Si tratta di un pensiero diffuso e strisciante anche in occasioni, come quella di Sabato scorso, in cui gli organizzatori non hanno fatto riferimento diretto a temi legati al razzismo. Temi emersi anche all’indomani della protesta dei migranti in via Monfenera, nel villaggio Santa Rosalia a Palermo.
A gestire il centro è l’associazione Asante che a partire dallo scorso Dicembre ha già accolto più di 120 minori. L’accoglienza sin dai primi momenti non è stata facile, perché la struttura, un ex-albergo, è stata aperta in tempi molto brevi per far fronte alla crescente pressione per far fronte ai minori sbarcati al porto. In assenza di fondi adeguati e senza predisporre progetti ad hoc per soggetti così vulnerabili, il centro ha assunto da subito una funzione di contenitore dell’emergenza, costringendo l’associazione a fronteggiare eventi sempre più difficili da gestire e in un contesto di assenza istituzionale.
Così è accaduto che a Pasquetta, i minori appena sbarcati siano stati inseriti nella struttura che già ne ospitava altri. La situazione esplosiva ha visto stipati negli ultimi tre mesi 250 persone in un unico centro alla presenza di due soli operatori notturni.

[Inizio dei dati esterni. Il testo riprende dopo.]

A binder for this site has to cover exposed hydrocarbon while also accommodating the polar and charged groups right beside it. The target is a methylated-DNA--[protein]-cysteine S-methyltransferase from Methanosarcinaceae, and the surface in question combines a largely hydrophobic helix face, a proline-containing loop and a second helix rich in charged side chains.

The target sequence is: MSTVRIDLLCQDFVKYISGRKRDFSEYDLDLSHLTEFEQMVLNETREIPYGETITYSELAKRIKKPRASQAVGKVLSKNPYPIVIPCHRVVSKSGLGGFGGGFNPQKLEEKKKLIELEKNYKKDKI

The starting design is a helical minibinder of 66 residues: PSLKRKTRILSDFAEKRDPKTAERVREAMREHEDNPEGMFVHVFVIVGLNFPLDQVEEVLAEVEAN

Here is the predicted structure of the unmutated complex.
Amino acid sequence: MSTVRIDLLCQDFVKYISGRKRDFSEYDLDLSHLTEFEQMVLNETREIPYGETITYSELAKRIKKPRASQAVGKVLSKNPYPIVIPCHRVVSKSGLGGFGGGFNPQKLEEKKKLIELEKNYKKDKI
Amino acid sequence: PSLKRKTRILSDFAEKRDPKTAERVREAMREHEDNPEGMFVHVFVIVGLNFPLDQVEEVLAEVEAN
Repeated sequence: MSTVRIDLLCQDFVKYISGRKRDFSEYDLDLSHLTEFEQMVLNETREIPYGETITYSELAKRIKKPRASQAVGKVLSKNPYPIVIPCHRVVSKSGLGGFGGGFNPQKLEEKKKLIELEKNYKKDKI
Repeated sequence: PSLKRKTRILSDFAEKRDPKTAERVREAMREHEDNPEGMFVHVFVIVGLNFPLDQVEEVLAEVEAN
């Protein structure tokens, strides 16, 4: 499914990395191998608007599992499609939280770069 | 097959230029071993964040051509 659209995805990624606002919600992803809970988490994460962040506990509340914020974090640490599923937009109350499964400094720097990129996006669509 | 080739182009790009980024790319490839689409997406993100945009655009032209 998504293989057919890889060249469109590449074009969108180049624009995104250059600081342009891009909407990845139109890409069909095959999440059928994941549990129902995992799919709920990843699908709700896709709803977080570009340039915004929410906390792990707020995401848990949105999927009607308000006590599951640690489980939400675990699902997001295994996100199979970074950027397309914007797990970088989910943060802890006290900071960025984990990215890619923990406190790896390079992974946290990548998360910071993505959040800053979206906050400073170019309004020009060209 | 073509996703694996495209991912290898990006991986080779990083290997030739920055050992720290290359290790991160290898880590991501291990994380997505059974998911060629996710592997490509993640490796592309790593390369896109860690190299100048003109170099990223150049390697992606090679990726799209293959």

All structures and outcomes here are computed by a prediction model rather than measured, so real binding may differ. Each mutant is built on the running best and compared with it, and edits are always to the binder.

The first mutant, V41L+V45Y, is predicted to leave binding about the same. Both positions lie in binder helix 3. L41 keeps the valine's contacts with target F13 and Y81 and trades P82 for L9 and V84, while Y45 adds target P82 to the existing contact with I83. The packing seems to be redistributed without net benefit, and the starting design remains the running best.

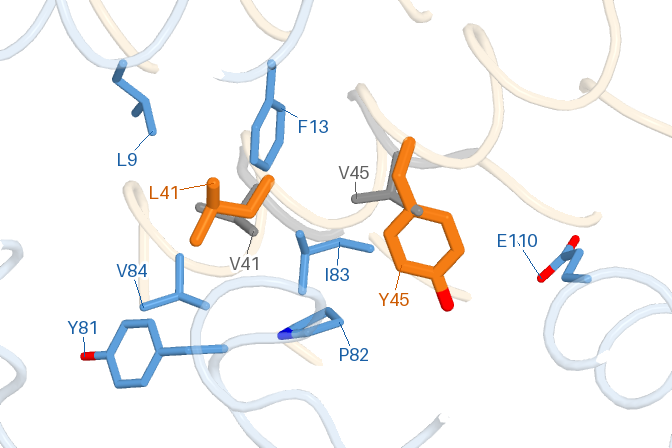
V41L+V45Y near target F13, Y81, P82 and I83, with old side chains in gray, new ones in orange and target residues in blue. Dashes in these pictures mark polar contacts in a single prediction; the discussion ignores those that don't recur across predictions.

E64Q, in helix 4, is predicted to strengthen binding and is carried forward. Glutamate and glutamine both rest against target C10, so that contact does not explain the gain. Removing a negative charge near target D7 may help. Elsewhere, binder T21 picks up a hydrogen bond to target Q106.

I termini di permanenza all’interno dei centri dovrebbero essere di 60 giorni, prorogabili a 90, ma spesso accade che i tempi si protraggano, così da far giungere i giovani alla maggiore età senza che vengano attivati i percorsi di protezione e di inserimento. Riavviare queste pratiche da maggiorenni significa perdere le tutele previste per i minorenni, suggerendo implicitamente la via più breve, quella della fuga. Quindi risulta chiaro che un procedere simile incentiva il minore all’allontanamento e più in genere a sfuggire al sistema di protezione. Dunque ai minori già presenti nel centro si sono aggiunti quelli arrivati a marzo, esasperando gli animi dei primi arrivati.
A Pasquetta è intervenuta la polizia per sgombrare la strada bloccata dai migranti, ma anche per sedare gli animi esasperati degli abitanti del quartiere. Se gli ospiti hanno raccontato che non sono stati distribuiti kit di prima accoglienza, abbigliamento adeguato, che mancano i mediatori, linguistici e culturali, le loro proteste sono state lette dagli abitanti come violenza al territorio e alle tradizioni. Alle proteste dei migranti sono seguiti alcuni trasferimenti e mentre i minori tendono a scappare perché con poche speranze e senza risposte alle loro esigenze, le proteste da ambo le parti – stranieri e autoctoni – sono esempio di quanto il lavoro di mediazione da fare con il quartiere in cui sorgono questi centri sia importante tanto quanto una accoglienza degna nei confronti dei migranti, se si vogliono scongiurare atti di violenza che affondano le radici in una guerra tra categorie sociali ed economiche svantaggiate che insistono in uno stesso territorio.